Restrictive Fiscal Policy: Aims at halting the expansion of aggregate demand, which makes sense when reducing inflation is a priority. This can stifle non-economic growth and helps reduce the public deficit. In this case, the government increases taxes, reduces public expenditure, or uses both measures at once. Thus, the components of consumption and investment decline, and with them the aggregate demand. This will cause a decrease in production, employment, and the general price level.
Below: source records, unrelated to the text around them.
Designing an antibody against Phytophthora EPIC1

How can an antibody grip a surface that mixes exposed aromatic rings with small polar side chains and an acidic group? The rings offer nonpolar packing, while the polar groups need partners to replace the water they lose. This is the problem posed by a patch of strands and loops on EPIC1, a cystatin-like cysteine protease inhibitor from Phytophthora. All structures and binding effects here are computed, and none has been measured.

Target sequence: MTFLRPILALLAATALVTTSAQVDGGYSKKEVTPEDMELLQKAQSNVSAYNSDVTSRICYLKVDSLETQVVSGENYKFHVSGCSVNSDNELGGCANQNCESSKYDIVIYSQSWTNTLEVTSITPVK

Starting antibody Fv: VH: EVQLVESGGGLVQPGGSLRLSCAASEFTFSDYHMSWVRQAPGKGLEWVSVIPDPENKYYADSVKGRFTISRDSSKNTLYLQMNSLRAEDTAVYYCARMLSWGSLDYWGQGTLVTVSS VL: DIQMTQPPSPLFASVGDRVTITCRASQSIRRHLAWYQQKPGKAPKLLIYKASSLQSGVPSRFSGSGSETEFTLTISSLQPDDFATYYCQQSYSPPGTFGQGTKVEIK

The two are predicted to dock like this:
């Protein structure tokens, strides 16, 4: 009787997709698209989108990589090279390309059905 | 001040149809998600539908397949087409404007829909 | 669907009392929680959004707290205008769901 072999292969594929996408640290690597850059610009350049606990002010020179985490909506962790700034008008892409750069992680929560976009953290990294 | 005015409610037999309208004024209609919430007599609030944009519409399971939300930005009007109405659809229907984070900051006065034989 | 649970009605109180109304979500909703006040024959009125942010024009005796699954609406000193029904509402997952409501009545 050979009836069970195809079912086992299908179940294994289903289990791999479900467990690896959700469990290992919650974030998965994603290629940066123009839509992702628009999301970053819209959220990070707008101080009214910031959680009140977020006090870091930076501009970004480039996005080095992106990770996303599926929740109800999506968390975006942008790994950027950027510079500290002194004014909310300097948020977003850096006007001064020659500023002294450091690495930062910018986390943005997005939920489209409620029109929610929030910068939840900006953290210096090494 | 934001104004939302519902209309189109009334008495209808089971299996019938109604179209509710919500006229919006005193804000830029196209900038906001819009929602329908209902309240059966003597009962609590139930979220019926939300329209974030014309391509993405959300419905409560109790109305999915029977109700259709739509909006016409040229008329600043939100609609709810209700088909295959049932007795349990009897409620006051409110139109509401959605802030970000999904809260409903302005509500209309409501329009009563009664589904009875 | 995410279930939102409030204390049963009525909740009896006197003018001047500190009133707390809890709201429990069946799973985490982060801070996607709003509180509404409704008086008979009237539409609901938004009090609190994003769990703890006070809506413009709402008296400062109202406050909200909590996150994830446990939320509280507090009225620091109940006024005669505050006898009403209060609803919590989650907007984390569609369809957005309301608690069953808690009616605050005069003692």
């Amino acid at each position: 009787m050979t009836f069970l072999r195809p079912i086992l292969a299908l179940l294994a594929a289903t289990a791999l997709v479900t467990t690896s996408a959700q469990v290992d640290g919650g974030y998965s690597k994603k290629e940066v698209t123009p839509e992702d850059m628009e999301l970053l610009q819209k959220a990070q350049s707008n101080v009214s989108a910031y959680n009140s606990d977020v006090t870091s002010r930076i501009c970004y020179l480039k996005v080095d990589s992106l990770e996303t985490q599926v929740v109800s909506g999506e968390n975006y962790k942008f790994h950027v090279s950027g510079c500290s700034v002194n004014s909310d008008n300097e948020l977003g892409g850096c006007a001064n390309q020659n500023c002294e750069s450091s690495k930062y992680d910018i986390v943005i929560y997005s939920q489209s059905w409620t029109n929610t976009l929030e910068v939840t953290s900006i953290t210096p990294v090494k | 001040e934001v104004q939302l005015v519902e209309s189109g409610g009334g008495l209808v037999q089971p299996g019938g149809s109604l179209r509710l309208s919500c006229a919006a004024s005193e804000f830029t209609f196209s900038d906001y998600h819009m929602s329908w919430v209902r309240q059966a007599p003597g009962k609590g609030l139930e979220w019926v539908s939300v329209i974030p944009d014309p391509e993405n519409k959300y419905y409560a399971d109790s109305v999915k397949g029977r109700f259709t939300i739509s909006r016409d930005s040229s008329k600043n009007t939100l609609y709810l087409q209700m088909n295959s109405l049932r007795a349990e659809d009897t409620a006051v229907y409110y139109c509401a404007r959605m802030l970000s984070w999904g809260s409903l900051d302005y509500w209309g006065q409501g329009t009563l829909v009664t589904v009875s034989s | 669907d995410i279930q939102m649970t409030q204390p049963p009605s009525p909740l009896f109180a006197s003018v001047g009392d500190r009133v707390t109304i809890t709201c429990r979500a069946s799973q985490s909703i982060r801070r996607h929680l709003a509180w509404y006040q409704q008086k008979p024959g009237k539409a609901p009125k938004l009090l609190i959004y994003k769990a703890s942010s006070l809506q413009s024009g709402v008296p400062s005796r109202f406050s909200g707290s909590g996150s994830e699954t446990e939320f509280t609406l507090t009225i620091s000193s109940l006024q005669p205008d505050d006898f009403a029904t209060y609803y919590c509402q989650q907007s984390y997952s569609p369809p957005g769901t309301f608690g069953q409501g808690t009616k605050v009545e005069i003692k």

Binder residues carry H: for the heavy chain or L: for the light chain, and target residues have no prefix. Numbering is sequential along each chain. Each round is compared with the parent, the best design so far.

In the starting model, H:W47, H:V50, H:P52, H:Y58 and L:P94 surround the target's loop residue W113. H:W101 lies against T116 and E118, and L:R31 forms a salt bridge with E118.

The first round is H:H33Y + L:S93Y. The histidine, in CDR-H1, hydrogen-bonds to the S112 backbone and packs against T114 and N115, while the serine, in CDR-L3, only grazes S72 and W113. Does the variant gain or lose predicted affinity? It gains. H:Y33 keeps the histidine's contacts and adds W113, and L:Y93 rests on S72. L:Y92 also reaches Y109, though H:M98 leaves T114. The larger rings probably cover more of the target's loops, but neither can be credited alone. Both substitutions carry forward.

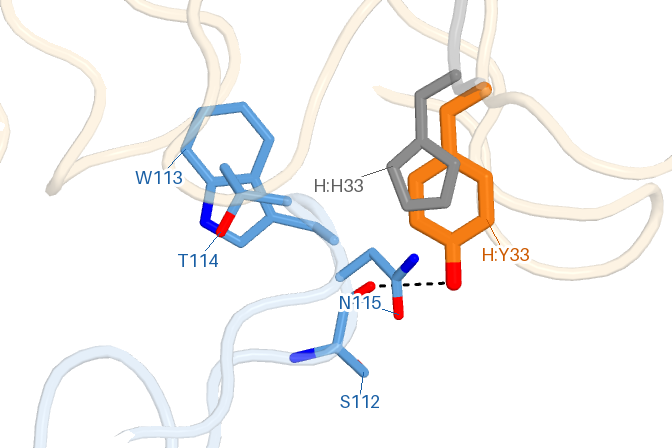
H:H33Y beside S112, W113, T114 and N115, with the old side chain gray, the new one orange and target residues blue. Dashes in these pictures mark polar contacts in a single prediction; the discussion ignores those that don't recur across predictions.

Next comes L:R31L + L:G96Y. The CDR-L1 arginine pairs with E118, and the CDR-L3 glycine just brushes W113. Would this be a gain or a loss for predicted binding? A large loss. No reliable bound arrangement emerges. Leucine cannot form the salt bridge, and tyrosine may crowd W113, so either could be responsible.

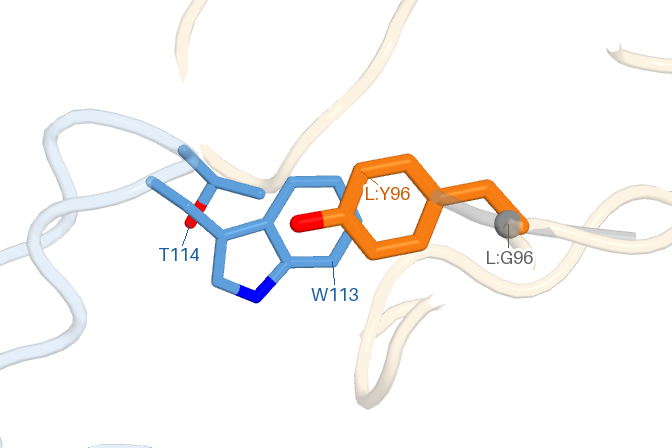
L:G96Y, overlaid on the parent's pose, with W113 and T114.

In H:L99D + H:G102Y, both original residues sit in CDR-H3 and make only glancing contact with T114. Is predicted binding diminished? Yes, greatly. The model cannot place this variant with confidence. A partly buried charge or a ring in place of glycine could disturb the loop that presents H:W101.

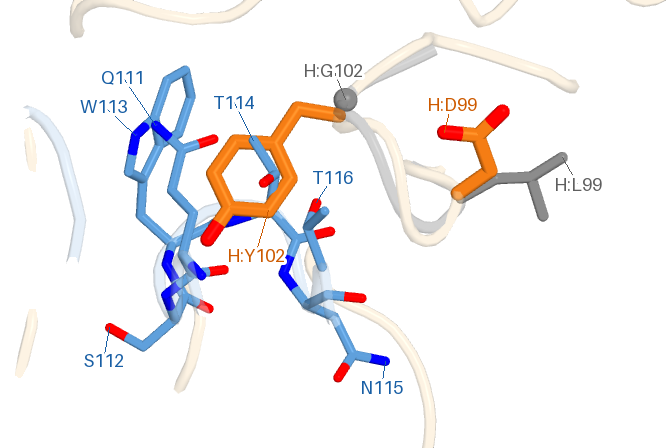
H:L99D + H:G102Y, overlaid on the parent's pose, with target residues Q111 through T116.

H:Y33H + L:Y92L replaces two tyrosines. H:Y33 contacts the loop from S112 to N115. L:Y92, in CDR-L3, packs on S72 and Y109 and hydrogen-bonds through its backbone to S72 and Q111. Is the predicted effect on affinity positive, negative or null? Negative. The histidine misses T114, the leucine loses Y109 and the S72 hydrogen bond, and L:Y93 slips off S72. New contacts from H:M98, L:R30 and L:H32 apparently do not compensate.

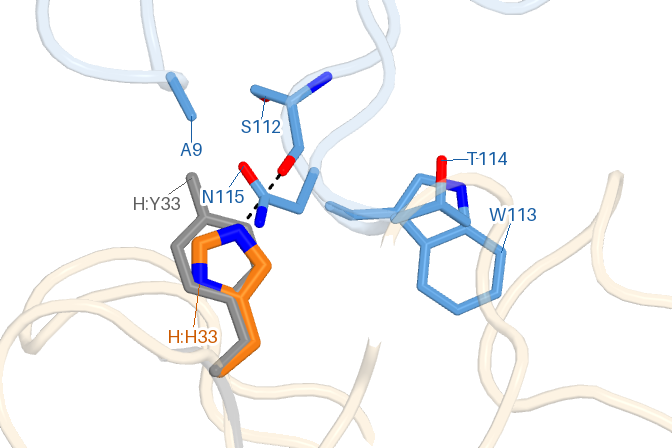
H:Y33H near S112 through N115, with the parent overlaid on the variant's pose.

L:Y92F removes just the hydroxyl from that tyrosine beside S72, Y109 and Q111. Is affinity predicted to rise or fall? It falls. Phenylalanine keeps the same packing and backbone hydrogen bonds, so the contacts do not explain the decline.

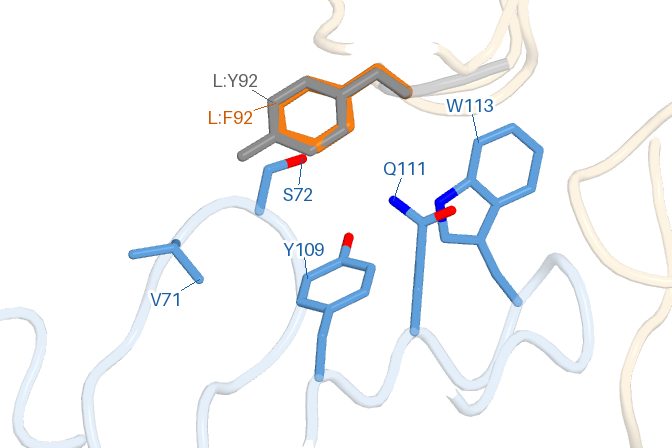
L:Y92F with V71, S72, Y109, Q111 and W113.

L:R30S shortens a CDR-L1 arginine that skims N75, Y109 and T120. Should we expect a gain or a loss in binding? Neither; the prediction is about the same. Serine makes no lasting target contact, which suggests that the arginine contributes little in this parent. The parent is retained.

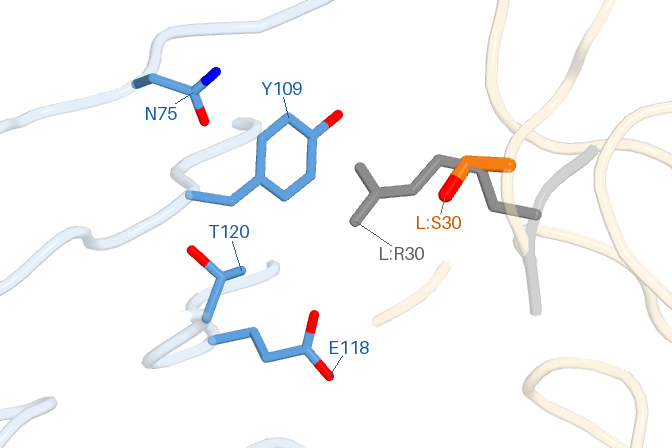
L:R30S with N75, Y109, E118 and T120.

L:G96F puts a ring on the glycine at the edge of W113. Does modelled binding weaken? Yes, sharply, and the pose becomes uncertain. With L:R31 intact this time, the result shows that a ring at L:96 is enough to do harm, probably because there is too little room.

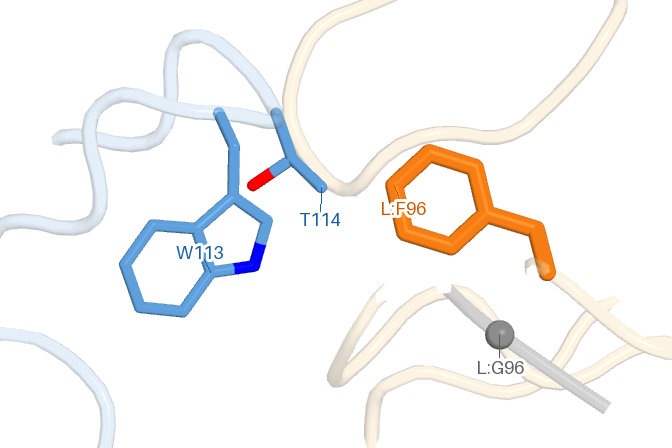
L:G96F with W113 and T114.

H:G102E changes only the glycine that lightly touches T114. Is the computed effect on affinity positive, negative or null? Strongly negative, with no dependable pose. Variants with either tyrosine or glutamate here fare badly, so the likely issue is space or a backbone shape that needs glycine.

Economic Schools' Positions on Fiscal Policy

Monetarists: Followers of the classical school, they defend the market's invisible hand as the most efficient allocator of resources. They believe that state intervention distorts efficiency. Therefore, they propose reducing state intervention in the economy. If intervention is necessary:

  • They defend a balanced budget, doubting the role of fiscal policy in controlling aggregate demand.
  • They attach greater importance to the use of monetary policy.
  • They recognize that the budget influences the allocation of resources, determining what part of the national income is spent on the public sector versus the private sector.

Keynesian Economists: They consider fiscal policy the main instrument responsible for controlling aggregate demand and achieving economic growth and job creation. Monetary policies in times of deep depression cannot stimulate aggregate demand. Therefore, it becomes necessary for expansionary fiscal policy to drive economic growth through increased public spending. This justifies the use of the public deficit as a driver of economic activity. Keynesians believe politics should be used to balance the economy, not the budget.